The Commission published its draft legislative proposal for the new directive in February last year, following revised recommendations issued by the Financial Action Task Force. It included clauses forcing companies to maintain records of the identities of their beneficial owners.
However this does not go far enough for some member states or the European Parliament, who want the provisions extended to trusts and foundations. After the draft directive appeared, the French and German Finance Ministers Pierre Moscovici and Wolfgang Schauble jointly urged the European Commission to include measures to identify the ultimate beneficiaries of trusts and related legal entities.

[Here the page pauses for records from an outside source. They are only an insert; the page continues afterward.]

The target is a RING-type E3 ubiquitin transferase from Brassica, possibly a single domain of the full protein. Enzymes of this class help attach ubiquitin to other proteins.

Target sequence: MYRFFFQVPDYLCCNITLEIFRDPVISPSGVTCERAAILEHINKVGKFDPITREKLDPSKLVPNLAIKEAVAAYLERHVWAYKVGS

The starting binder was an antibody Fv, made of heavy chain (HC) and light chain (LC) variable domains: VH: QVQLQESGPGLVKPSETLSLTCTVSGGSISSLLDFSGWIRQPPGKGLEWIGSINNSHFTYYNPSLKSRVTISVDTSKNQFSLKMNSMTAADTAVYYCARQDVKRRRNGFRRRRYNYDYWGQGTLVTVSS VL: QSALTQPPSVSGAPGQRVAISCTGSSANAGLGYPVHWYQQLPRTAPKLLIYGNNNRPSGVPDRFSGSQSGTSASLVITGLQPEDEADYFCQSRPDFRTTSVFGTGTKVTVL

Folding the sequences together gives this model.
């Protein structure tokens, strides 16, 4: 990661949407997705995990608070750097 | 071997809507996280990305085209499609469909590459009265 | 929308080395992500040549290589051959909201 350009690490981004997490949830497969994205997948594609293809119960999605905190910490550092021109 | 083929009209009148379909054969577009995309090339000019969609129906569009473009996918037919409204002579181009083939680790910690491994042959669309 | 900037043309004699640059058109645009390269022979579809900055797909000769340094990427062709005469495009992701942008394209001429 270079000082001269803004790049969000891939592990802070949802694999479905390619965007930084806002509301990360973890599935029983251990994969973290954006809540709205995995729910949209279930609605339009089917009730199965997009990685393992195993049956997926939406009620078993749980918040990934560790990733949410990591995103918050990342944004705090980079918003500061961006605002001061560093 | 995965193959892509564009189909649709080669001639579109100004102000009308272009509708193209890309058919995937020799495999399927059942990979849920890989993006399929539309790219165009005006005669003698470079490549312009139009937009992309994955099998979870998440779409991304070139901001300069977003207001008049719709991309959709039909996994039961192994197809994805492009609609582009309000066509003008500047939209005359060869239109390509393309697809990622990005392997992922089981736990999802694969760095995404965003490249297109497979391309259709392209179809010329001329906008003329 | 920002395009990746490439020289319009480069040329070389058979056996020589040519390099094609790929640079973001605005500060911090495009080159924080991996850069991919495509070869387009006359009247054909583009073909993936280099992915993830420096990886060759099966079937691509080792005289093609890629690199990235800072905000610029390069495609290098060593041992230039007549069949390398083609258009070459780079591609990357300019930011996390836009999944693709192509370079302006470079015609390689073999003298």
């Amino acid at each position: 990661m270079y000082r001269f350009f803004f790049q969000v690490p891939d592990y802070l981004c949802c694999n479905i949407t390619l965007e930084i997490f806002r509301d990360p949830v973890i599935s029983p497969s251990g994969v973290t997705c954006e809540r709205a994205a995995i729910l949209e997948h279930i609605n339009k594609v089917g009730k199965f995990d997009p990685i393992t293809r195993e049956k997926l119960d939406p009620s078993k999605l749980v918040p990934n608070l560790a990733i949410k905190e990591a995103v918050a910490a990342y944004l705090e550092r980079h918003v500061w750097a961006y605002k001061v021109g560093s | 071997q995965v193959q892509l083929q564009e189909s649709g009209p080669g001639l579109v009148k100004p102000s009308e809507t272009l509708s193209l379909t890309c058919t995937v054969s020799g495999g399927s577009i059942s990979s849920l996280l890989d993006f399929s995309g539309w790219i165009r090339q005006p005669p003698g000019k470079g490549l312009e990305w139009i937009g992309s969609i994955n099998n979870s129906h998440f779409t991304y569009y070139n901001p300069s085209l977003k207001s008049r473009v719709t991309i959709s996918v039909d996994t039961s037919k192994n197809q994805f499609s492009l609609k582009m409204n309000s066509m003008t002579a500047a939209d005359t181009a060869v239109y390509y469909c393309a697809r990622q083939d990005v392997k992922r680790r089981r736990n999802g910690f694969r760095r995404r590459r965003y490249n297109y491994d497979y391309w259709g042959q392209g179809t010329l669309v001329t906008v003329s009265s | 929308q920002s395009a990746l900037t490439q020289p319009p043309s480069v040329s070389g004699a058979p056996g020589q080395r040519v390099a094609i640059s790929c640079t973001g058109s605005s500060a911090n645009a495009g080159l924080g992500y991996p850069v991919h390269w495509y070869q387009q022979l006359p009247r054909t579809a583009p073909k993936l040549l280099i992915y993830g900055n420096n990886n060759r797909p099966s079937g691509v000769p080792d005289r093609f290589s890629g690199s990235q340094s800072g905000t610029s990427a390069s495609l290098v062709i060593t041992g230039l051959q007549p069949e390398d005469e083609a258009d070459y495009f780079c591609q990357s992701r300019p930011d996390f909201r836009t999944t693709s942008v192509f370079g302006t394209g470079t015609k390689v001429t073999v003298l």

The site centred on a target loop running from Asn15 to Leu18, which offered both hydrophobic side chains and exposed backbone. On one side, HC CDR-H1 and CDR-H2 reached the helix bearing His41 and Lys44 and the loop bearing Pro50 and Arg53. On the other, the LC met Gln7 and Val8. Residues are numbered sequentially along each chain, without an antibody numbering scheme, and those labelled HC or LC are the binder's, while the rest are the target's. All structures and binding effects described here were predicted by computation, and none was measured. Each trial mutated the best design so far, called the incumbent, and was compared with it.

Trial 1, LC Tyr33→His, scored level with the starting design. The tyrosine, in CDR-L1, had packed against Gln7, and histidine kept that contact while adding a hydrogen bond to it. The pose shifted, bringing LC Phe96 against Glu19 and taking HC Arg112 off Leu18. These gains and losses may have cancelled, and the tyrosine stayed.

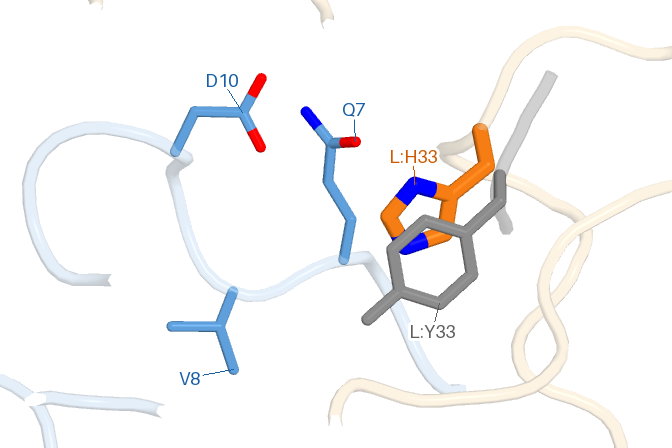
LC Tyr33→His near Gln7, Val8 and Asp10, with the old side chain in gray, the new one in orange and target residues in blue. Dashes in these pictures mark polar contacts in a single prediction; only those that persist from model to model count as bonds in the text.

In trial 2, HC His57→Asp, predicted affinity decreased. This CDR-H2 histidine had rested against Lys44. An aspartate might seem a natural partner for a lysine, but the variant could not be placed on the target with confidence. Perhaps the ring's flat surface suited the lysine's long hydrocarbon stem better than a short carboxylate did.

Last December, amendments were tabled requiring member states to create public registries listing the beneficiaries of express trusts. Amendment 121 adds to the Commission's draft text the phrase ‘Member States should therefore ensure that beneficial ownership information on companies and trusts is available through public registries’. Amendment 222 requires member states to publish ‘for trusts, the identity of the settlor, trustee(s), the protector (if any), the beneficiary or class of beneficiaries, and any other natural person exercising ultimate effective control over the trust (including through a chain of control or ownership)’.

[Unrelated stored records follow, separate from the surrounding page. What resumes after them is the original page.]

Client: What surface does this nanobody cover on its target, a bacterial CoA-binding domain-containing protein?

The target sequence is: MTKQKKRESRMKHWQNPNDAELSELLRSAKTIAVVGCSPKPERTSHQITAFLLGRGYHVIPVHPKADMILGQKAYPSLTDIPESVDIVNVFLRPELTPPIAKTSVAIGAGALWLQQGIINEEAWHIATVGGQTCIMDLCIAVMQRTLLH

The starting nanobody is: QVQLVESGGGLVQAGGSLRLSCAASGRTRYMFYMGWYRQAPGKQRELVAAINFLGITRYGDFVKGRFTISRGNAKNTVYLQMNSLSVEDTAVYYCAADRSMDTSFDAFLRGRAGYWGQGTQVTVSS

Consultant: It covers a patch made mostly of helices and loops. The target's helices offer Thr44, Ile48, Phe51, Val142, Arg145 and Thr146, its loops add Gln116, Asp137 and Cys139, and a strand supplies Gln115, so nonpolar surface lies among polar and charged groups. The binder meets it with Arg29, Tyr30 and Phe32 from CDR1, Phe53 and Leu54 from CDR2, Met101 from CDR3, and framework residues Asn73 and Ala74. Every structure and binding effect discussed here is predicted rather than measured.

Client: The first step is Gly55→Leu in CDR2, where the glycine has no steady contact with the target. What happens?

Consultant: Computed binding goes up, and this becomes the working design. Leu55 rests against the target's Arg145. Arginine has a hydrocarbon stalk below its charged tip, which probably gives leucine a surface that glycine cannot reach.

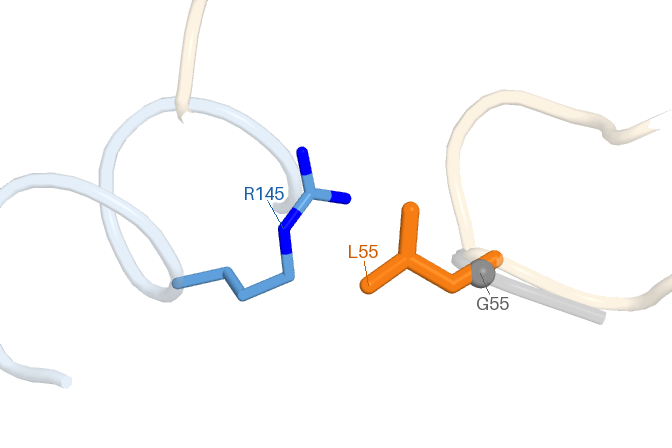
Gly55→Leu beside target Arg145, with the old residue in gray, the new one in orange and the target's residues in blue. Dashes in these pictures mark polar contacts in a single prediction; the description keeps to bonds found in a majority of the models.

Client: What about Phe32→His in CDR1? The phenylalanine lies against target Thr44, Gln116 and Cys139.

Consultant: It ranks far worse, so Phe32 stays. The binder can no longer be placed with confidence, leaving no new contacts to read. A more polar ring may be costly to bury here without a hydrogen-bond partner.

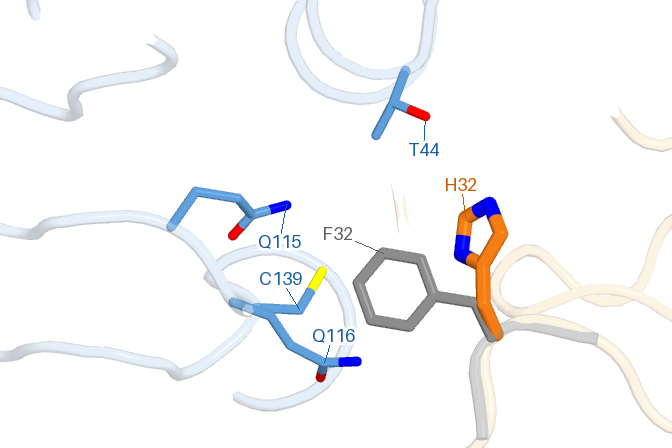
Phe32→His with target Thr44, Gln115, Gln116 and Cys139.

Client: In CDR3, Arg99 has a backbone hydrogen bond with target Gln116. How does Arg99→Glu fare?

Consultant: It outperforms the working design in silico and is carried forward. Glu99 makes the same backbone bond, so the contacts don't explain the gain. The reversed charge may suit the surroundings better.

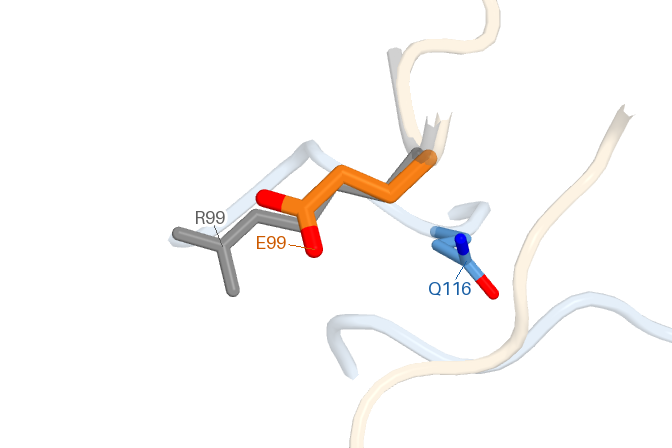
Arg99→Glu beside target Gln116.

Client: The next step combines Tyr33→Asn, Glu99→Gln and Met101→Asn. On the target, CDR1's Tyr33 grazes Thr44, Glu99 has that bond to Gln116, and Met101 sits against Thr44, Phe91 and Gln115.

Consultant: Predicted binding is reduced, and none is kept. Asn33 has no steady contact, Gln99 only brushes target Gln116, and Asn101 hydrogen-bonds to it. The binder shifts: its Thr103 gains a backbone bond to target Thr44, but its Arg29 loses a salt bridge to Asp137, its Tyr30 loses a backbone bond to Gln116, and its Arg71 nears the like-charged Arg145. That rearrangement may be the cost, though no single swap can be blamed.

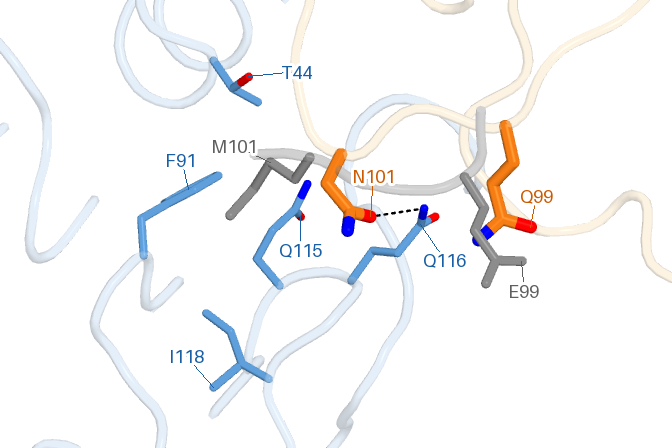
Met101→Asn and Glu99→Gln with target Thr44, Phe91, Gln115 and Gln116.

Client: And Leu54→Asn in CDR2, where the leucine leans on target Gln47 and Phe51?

The amendments will go to a vote in parliamentary committee on Thursday (13 Feb). The bill as amended is expected to be introduced to a full plenary session of the European Parliament on 11 March.
‘The European Parliament thinks all trusts are the work of the devil designed to aid tax dodgers,' said Richard Frimston TEP, Chair of STEP's EU Committee, quoted in the Sunday Telegraph yesterday. ‘But trusts are an integral part of English law and underpin the most everyday of transactions.’ He pointed out that mere shared ownership of an English property creates an express trust.
Last November, in an open letter to EU institutions, UK Prime Minister David Cameron suggested that trusts should not be included in the Fourth Money Laundering Directive’s beneficial ownership provisions.